__PROBLEM TO SOLVE__
Every line of the material below should be output exactly as written, with the images skipped.

[[ SOURCE RECORDS, beginning ]]

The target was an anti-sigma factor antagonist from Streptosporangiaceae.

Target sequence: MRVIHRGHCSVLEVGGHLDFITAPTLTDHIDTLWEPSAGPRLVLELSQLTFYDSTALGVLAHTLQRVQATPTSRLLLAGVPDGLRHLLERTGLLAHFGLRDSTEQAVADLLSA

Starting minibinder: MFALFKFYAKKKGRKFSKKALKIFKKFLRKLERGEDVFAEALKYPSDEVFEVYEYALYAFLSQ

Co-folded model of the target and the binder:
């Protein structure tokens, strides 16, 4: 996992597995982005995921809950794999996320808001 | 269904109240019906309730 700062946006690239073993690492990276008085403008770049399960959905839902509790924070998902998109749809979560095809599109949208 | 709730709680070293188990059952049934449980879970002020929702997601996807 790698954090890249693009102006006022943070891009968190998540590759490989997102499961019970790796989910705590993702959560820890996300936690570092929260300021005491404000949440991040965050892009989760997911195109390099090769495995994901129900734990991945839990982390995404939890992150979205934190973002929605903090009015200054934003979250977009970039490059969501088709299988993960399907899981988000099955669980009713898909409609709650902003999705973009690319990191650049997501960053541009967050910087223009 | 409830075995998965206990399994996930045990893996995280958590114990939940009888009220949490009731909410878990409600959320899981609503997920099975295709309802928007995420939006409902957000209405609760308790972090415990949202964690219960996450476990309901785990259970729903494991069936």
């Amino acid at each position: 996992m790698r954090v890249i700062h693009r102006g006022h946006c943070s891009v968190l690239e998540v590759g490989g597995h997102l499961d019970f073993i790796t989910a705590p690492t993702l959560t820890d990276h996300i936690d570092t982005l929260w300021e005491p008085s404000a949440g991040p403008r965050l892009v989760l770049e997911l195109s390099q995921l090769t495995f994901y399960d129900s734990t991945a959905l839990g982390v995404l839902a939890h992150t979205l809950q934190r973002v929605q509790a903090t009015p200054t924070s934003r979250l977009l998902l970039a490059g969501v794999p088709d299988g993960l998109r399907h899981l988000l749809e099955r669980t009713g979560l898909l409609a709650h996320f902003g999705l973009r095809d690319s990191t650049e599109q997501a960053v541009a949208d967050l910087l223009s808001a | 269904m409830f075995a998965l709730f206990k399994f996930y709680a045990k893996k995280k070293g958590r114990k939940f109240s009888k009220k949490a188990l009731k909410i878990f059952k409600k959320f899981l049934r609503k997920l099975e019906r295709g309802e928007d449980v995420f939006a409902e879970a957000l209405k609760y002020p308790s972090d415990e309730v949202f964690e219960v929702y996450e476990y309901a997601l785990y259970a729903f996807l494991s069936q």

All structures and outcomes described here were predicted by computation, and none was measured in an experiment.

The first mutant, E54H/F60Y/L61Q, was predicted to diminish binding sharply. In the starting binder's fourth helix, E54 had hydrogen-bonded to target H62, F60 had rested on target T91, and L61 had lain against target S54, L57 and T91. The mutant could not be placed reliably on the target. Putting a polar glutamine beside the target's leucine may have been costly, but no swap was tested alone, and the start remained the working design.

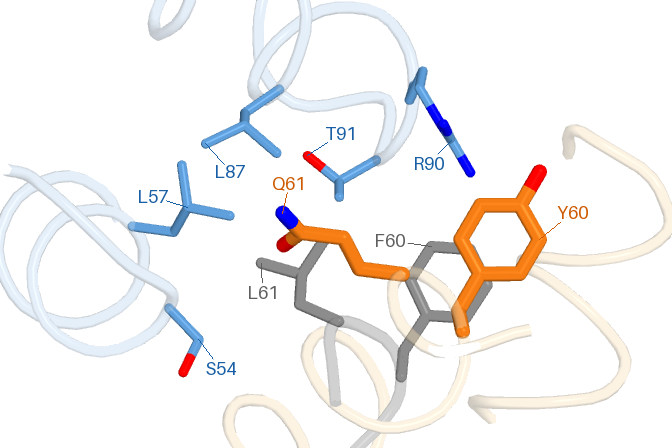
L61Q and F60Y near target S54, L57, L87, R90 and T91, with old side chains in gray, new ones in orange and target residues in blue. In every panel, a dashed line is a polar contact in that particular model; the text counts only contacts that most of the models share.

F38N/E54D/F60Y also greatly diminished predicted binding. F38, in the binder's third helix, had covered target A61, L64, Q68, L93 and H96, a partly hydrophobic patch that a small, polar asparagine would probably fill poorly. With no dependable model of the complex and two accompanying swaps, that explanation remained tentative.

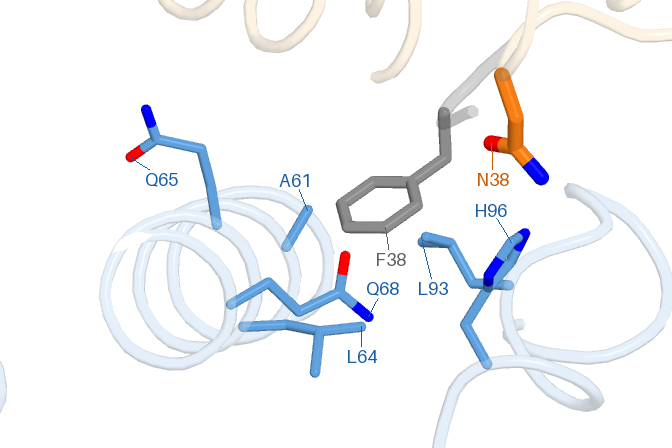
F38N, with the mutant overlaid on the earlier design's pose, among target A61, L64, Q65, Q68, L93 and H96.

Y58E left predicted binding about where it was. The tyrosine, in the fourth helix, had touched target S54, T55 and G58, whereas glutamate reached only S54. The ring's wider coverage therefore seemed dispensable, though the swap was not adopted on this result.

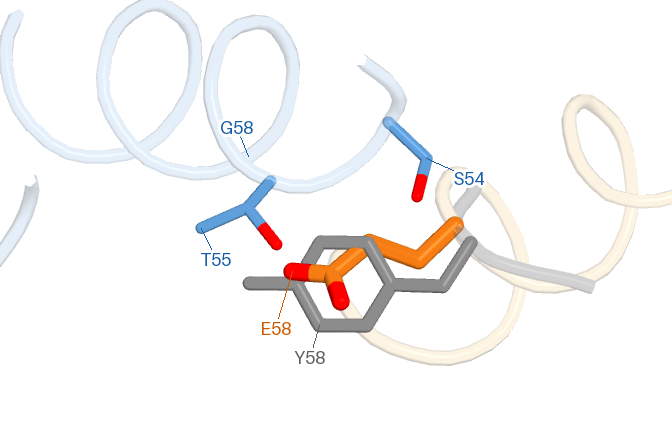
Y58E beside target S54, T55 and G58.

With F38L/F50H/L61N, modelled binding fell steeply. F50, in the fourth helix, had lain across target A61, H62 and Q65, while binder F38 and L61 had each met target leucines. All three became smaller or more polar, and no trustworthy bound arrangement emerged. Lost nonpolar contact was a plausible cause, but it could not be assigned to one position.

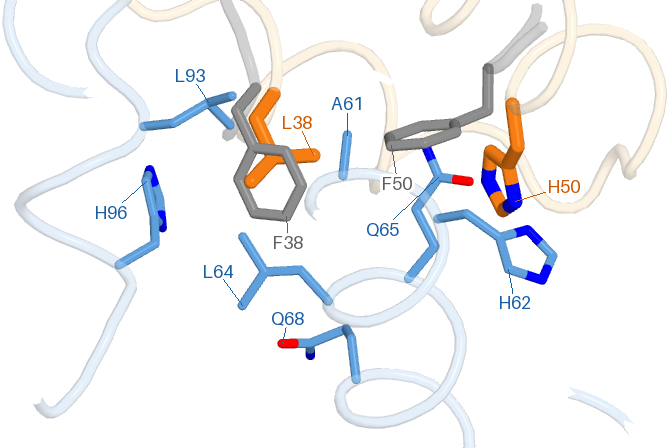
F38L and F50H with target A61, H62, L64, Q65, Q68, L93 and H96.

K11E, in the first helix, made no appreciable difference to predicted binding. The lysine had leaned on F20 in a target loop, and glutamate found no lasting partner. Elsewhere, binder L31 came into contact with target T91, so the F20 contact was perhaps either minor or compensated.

[[ SOURCE RECORDS, end ]]

__SOLUTION__
The target was an anti-sigma factor antagonist from Streptosporangiaceae.

Target sequence: MRVIHRGHCSVLEVGGHLDFITAPTLTDHIDTLWEPSAGPRLVLELSQLTFYDSTALGVLAHTLQRVQATPTSRLLLAGVPDGLRHLLERTGLLAHFGLRDSTEQAVADLLSA

Starting minibinder: MFALFKFYAKKKGRKFSKKALKIFKKFLRKLERGEDVFAEALKYPSDEVFEVYEYALYAFLSQ

Co-folded model of the target and the binder:
């Protein structure tokens, strides 16, 4: 996992597995982005995921809950794999996320808001 | 269904109240019906309730 700062946006690239073993690492990276008085403008770049399960959905839902509790924070998902998109749809979560095809599109949208 | 709730709680070293188990059952049934449980879970002020929702997601996807 790698954090890249693009102006006022943070891009968190998540590759490989997102499961019970790796989910705590993702959560820890996300936690570092929260300021005491404000949440991040965050892009989760997911195109390099090769495995994901129900734990991945839990982390995404939890992150979205934190973002929605903090009015200054934003979250977009970039490059969501088709299988993960399907899981988000099955669980009713898909409609709650902003999705973009690319990191650049997501960053541009967050910087223009 | 409830075995998965206990399994996930045990893996995280958590114990939940009888009220949490009731909410878990409600959320899981609503997920099975295709309802928007995420939006409902957000209405609760308790972090415990949202964690219960996450476990309901785990259970729903494991069936």
């Amino acid at each position: 996992m790698r954090v890249i700062h693009r102006g006022h946006c943070s891009v968190l690239e998540v590759g490989g597995h997102l499961d019970f073993i790796t989910a705590p690492t993702l959560t820890d990276h996300i936690d570092t982005l929260w300021e005491p008085s404000a949440g991040p403008r965050l892009v989760l770049e997911l195109s390099q995921l090769t495995f994901y399960d129900s734990t991945a959905l839990g982390v995404l839902a939890h992150t979205l809950q934190r973002v929605q509790a903090t009015p200054t924070s934003r979250l977009l998902l970039a490059g969501v794999p088709d299988g993960l998109r399907h899981l988000l749809e099955r669980t009713g979560l898909l409609a709650h996320f902003g999705l973009r095809d690319s990191t650049e599109q997501a960053v541009a949208d967050l910087l223009s808001a | 269904m409830f075995a998965l709730f206990k399994f996930y709680a045990k893996k995280k070293g958590r114990k939940f109240s009888k009220k949490a188990l009731k909410i878990f059952k409600k959320f899981l049934r609503k997920l099975e019906r295709g309802e928007d449980v995420f939006a409902e879970a957000l209405k609760y002020p308790s972090d415990e309730v949202f964690e219960v929702y996450e476990y309901a997601l785990y259970a729903f996807l494991s069936q």

All structures and outcomes described here were predicted by computation, and none was measured in an experiment.

The first mutant, E54H/F60Y/L61Q, was predicted to diminish binding sharply. In the starting binder's fourth helix, E54 had hydrogen-bonded to target H62, F60 had rested on target T91, and L61 had lain against target S54, L57 and T91. The mutant could not be placed reliably on the target. Putting a polar glutamine beside the target's leucine may have been costly, but no swap was tested alone, and the start remained the working design.

L61Q and F60Y near target S54, L57, L87, R90 and T91, with old side chains in gray, new ones in orange and target residues in blue. In every panel, a dashed line is a polar contact in that particular model; the text counts only contacts that most of the models share.

F38N/E54D/F60Y also greatly diminished predicted binding. F38, in the binder's third helix, had covered target A61, L64, Q68, L93 and H96, a partly hydrophobic patch that a small, polar asparagine would probably fill poorly. With no dependable model of the complex and two accompanying swaps, that explanation remained tentative.

F38N, with the mutant overlaid on the earlier design's pose, among target A61, L64, Q65, Q68, L93 and H96.

Y58E left predicted binding about where it was. The tyrosine, in the fourth helix, had touched target S54, T55 and G58, whereas glutamate reached only S54. The ring's wider coverage therefore seemed dispensable, though the swap was not adopted on this result.

Y58E beside target S54, T55 and G58.

With F38L/F50H/L61N, modelled binding fell steeply. F50, in the fourth helix, had lain across target A61, H62 and Q65, while binder F38 and L61 had each met target leucines. All three became smaller or more polar, and no trustworthy bound arrangement emerged. Lost nonpolar contact was a plausible cause, but it could not be assigned to one position.

F38L and F50H with target A61, H62, L64, Q65, Q68, L93 and H96.

K11E, in the first helix, made no appreciable difference to predicted binding. The lysine had leaned on F20 in a target loop, and glutamate found no lasting partner. Elsewhere, binder L31 came into contact with target T91, so the F20 contact was perhaps either minor or compensated.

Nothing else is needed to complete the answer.